··· DATA TO USE ···

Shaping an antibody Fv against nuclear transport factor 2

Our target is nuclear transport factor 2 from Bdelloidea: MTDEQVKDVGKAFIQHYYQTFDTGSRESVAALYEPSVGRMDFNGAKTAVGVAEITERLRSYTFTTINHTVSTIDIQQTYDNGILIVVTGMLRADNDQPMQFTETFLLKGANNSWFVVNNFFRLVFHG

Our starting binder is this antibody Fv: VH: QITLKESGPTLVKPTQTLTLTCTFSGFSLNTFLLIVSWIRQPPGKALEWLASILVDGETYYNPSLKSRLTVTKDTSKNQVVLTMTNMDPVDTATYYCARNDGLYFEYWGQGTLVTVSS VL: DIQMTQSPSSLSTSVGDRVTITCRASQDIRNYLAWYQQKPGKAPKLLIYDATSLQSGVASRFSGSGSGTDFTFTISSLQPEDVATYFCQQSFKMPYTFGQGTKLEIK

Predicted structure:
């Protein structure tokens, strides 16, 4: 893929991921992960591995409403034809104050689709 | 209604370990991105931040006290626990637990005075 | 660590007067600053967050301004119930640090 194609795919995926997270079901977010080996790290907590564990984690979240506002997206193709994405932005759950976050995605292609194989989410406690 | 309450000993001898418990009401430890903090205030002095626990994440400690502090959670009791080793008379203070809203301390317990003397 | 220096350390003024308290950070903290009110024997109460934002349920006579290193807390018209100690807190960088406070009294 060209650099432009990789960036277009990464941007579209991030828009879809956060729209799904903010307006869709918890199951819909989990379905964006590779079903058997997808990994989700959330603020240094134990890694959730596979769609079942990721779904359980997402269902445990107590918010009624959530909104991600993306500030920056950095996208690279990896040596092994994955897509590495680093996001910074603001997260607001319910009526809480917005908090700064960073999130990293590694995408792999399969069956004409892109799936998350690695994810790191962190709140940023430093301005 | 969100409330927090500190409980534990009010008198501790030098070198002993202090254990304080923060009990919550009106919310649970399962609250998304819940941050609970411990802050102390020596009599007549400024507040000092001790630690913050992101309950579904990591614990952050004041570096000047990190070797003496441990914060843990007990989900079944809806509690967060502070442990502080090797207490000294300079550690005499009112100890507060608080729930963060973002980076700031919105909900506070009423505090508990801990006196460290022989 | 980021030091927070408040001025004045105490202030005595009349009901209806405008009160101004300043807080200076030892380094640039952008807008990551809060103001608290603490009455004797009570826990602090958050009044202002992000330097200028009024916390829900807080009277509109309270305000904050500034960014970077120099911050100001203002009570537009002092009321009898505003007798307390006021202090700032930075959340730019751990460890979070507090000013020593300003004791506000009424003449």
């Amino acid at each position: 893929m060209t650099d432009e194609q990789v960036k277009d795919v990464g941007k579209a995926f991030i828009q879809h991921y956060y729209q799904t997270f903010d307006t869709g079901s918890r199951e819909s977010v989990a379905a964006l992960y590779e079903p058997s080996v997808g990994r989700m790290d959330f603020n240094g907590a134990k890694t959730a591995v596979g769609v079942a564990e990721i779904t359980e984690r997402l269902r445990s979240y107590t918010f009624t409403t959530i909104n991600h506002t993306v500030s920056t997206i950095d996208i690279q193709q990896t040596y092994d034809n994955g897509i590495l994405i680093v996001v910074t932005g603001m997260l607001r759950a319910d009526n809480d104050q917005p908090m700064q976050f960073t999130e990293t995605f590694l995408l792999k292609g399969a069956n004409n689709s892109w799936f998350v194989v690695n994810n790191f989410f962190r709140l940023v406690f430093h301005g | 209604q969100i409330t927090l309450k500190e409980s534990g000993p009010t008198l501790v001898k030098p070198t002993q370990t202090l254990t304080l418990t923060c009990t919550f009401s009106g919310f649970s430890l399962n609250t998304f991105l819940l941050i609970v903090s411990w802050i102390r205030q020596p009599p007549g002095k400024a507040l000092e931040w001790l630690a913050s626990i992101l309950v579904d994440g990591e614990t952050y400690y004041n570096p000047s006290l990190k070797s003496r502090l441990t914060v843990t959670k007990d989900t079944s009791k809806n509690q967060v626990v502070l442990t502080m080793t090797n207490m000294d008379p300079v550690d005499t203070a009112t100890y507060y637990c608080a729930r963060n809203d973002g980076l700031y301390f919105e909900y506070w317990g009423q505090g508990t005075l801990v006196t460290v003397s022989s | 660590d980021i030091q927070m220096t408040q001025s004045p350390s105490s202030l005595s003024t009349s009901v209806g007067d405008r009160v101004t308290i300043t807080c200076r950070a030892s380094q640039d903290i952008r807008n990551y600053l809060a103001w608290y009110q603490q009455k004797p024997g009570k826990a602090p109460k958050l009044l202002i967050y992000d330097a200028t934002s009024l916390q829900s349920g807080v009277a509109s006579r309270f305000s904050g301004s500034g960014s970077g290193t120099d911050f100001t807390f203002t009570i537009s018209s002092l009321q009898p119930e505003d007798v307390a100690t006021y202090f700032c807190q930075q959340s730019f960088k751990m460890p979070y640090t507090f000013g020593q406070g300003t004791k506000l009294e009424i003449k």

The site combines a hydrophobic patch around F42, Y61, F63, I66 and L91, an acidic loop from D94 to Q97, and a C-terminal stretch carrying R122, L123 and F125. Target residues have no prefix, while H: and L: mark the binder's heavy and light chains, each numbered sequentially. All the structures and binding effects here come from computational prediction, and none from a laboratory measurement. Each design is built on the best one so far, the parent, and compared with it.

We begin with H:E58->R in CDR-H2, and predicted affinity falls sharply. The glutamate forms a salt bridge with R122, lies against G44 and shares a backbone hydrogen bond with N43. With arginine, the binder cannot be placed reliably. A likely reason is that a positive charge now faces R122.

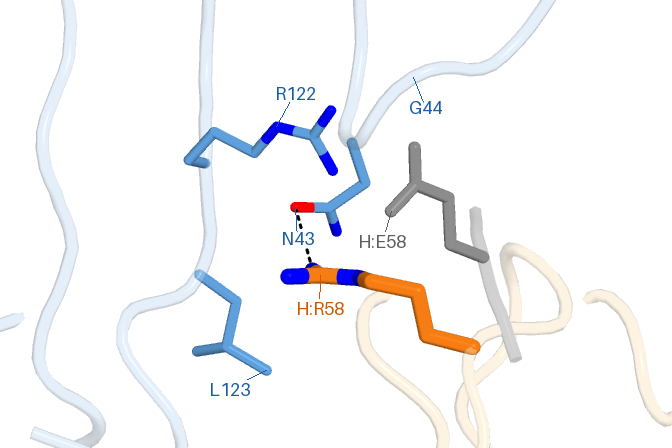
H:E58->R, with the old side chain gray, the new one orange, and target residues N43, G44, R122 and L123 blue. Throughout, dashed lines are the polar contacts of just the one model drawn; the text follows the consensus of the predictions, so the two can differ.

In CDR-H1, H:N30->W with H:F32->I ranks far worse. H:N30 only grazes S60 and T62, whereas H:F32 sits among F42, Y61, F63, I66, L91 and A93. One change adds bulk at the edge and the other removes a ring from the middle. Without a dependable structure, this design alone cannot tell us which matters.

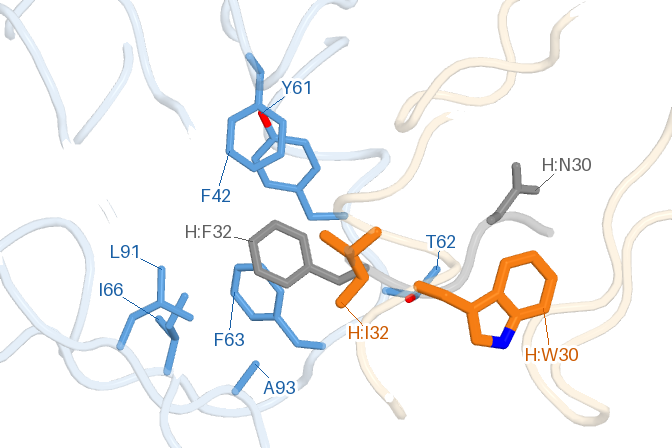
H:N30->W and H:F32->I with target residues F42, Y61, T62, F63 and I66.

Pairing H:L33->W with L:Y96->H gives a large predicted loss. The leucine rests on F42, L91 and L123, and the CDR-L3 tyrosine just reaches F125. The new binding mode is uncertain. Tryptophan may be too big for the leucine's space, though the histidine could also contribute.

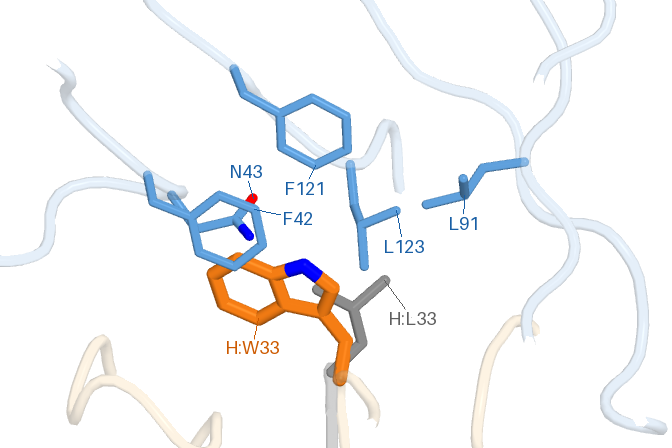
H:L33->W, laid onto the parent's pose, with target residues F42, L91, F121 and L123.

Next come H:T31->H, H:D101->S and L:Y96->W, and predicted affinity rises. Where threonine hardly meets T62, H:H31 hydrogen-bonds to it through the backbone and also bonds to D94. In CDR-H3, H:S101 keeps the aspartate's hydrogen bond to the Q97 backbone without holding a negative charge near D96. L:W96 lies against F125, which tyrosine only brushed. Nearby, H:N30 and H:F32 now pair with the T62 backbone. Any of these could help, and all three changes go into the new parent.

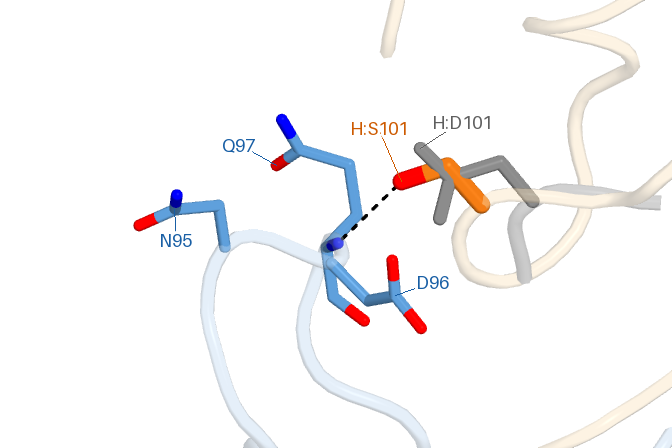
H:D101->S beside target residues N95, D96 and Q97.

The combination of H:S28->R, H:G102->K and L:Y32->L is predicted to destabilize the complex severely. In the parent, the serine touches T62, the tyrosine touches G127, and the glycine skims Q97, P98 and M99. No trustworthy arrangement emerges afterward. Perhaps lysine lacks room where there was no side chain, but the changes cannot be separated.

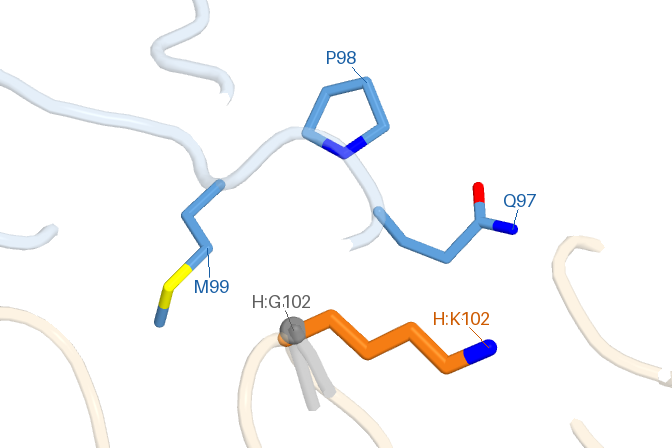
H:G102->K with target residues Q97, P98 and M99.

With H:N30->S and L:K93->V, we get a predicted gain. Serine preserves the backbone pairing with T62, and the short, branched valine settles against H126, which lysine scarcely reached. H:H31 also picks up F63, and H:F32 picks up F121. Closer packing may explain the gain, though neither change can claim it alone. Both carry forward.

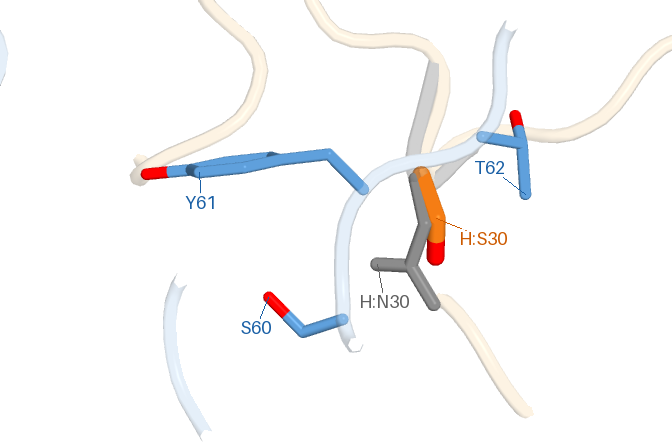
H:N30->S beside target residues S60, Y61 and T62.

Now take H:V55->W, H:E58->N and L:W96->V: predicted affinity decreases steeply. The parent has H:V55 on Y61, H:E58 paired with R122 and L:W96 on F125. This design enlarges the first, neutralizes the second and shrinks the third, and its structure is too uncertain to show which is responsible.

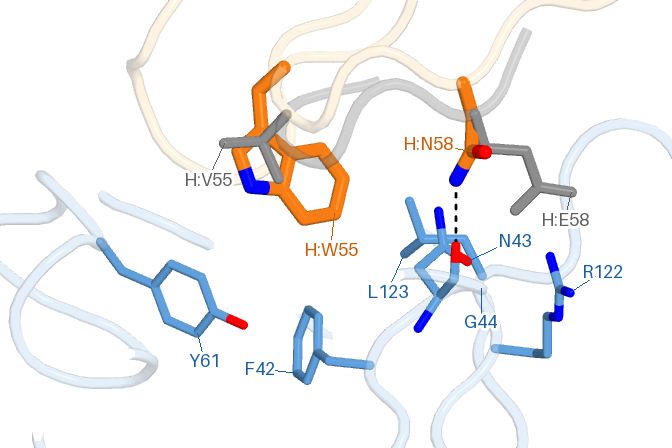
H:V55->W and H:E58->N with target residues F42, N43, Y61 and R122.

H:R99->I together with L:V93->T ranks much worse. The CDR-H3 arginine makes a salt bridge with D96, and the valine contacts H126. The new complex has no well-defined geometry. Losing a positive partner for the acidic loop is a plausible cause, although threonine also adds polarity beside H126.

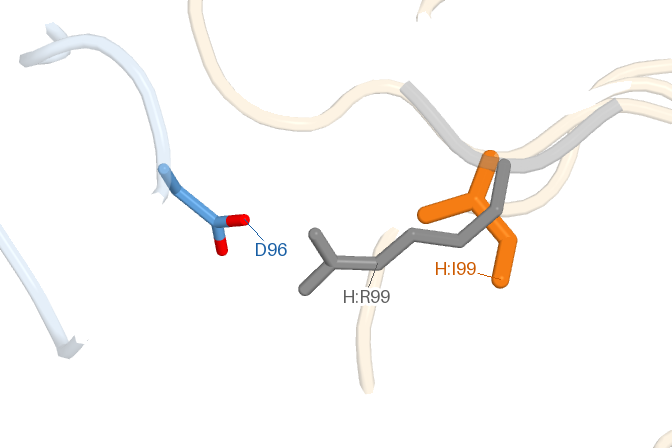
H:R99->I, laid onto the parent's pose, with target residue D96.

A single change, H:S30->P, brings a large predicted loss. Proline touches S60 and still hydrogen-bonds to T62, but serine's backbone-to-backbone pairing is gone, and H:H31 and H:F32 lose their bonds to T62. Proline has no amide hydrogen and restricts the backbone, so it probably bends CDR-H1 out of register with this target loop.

···

→ TO DO:
What lines of the material above include "laid"? Copy each one.

→ SOLUTION TO THE EXERCISE:
H:L33->W, laid onto the parent's pose, with target residues F42, L91, F121 and L123.
H:R99->I, laid onto the parent's pose, with target residue D96.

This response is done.